■ Exercise: From the very first line down to the line containing "structure tokens, strides", write out the material exactly as it appears, and no more.

══ Record excerpts

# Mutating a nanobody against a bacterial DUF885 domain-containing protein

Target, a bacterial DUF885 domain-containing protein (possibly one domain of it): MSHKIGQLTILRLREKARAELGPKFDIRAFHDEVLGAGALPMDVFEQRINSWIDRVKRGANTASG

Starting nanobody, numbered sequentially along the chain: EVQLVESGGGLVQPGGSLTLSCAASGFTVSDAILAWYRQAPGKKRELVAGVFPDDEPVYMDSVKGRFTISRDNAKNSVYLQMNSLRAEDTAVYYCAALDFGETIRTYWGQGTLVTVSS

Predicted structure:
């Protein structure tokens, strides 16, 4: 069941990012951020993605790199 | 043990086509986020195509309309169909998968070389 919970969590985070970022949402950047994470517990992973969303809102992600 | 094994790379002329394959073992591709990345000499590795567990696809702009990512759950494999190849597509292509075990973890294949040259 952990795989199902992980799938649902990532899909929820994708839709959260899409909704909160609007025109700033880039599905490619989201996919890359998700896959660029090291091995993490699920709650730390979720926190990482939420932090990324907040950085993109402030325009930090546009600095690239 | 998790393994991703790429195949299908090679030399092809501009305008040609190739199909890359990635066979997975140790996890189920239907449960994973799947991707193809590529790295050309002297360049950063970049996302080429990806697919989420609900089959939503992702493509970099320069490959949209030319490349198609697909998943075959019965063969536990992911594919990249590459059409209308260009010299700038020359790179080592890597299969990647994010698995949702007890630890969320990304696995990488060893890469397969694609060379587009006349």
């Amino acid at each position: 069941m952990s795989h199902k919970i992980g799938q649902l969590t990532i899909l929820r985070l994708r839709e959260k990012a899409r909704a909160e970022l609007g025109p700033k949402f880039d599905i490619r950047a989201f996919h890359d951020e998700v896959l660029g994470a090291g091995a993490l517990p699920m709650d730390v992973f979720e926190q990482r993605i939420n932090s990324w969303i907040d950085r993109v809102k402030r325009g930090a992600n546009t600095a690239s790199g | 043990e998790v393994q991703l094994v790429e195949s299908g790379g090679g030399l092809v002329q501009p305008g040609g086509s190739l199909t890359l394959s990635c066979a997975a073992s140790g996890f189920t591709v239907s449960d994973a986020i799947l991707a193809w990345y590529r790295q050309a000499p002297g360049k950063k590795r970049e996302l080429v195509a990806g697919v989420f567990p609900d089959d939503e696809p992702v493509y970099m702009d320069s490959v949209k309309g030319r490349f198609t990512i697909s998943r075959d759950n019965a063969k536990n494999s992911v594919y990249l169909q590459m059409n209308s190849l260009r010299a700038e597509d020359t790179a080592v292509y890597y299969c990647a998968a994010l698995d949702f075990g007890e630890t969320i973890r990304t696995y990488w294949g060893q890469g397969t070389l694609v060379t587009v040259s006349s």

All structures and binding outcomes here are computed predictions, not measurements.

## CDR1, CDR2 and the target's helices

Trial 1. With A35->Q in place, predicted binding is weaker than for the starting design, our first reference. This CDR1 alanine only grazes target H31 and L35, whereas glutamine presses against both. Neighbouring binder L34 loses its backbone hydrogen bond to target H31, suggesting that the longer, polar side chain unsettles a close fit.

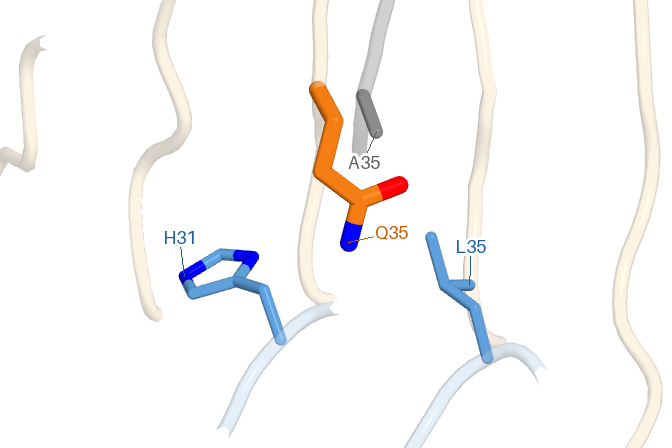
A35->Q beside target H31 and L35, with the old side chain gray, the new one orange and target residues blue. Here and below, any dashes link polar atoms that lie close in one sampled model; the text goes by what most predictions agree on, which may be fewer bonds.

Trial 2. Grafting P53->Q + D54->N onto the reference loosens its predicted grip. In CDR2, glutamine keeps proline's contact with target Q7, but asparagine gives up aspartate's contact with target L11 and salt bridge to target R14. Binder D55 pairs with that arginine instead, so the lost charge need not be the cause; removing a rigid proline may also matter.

════

■ Expected answer:
# Mutating a nanobody against a bacterial DUF885 domain-containing protein

Target, a bacterial DUF885 domain-containing protein (possibly one domain of it): MSHKIGQLTILRLREKARAELGPKFDIRAFHDEVLGAGALPMDVFEQRINSWIDRVKRGANTASG

Starting nanobody, numbered sequentially along the chain: EVQLVESGGGLVQPGGSLTLSCAASGFTVSDAILAWYRQAPGKKRELVAGVFPDDEPVYMDSVKGRFTISRDNAKNSVYLQMNSLRAEDTAVYYCAALDFGETIRTYWGQGTLVTVSS

Predicted structure:
């Protein structure tokens, strides 16, 4: 069941990012951020993605790199 | 043990086509986020195509309309169909998968070389 919970969590985070970022949402950047994470517990992973969303809102992600 | 094994790379002329394959073992591709990345000499590795567990696809702009990512759950494999190849597509292509075990973890294949040259 952990795989199902992980799938649902990532899909929820994708839709959260899409909704909160609007025109700033880039599905490619989201996919890359998700896959660029090291091995993490699920709650730390979720926190990482939420932090990324907040950085993109402030325009930090546009600095690239 | 998790393994991703790429195949299908090679030399092809501009305008040609190739199909890359990635066979997975140790996890189920239907449960994973799947991707193809590529790295050309002297360049950063970049996302080429990806697919989420609900089959939503992702493509970099320069490959949209030319490349198609697909998943075959019965063969536990992911594919990249590459059409209308260009010299700038020359790179080592890597299969990647994010698995949702007890630890969320990304696995990488060893890469397969694609060379587009006349």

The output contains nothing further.